解説&考察『スパイダーマン:ノー・ウェイ・ホーム』新予告 5人のヴィラン登場! 運命は変えられるのか | VG+ (バゴプラ)

解説&考察『スパイダーマン:ノー・ウェイ・ホーム』新予告 5人のヴィラン登場! 運命は変えられるのか

© & TM 2021 MARVEL.

『スパイダーマン:ノー・ウェイ・ホーム』新予告公開!

2021年11月17日(水)、映画『スパイダーマン:ノー・ウェイ・ホーム』より新たな予告編が公開された。『スパイダーマン:ノー・ウェイ・ホーム』はMCU映画第27作目にして、トム・ホランドを主演に据えたMCU版「スパイダーマン」シリーズの第3作目。今回の予告編では、衝撃の設定が次々と明かされた。

日本語版の予告ではカットされているが、英語版では冒頭に3秒間のハイライトが収録されている。

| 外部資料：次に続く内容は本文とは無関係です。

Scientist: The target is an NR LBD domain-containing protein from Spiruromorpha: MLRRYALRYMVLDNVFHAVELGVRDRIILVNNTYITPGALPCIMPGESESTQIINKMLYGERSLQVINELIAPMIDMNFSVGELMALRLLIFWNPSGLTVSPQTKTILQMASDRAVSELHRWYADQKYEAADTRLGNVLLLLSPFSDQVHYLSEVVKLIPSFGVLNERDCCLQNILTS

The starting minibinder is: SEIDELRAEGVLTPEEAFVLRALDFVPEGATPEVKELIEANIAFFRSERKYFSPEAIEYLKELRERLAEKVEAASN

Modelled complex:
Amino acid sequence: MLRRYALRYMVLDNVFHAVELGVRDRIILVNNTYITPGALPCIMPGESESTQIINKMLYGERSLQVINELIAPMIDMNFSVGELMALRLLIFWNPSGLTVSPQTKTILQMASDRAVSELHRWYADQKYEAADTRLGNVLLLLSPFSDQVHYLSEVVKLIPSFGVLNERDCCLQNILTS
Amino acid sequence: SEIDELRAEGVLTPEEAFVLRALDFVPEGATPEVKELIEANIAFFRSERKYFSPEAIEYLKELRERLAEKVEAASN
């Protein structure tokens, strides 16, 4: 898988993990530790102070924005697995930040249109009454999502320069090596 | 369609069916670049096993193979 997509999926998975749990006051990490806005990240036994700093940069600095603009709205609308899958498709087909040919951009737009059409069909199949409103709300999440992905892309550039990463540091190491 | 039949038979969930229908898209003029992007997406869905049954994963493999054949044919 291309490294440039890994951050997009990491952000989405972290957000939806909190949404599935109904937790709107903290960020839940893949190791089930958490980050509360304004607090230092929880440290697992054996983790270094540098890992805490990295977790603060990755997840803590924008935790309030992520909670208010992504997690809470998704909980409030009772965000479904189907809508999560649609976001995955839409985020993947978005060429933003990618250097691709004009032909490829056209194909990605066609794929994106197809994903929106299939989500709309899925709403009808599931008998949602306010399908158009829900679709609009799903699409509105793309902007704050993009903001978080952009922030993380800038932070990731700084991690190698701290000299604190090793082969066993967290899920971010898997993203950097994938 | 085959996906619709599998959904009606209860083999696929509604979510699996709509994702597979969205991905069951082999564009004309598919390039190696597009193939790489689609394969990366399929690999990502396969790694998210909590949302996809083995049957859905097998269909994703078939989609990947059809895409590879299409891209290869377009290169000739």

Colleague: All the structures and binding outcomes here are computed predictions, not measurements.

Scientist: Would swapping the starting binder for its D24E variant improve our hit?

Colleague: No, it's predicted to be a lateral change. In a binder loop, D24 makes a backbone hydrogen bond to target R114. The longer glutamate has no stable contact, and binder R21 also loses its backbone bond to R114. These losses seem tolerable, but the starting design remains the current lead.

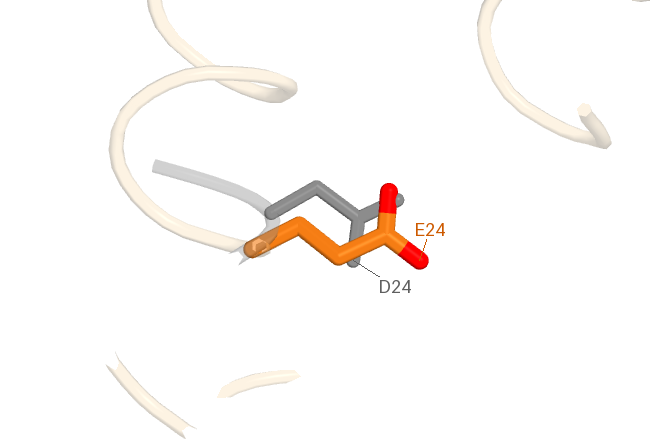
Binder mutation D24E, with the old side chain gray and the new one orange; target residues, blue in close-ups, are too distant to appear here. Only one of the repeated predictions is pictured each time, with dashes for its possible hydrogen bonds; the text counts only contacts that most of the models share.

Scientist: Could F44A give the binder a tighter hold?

マスクが取れた状態のスパイダーマン、苦しい表情を見せるドクター・ストレンジ、赤い腕を操るドクター・オクトパスの後に現れるのは、マスクをつけずにグライダーに乗るグリーンゴブリン(?)、複雑な装置を体につけて電気を放つエレクトロの姿だ。

予告の本編に入り、ピーターは「あのクモに噛まれて以降、自分の人生が普通だと思えた時間は一週間しかなかった。それは君が気づいてくれた時だった」と、『スパイダーマン:ファー・フロム・ホーム』での思い出を語る。MJに正体を明かし、世界にその正体が晒されるまで一週間しか経っていなかったのだ。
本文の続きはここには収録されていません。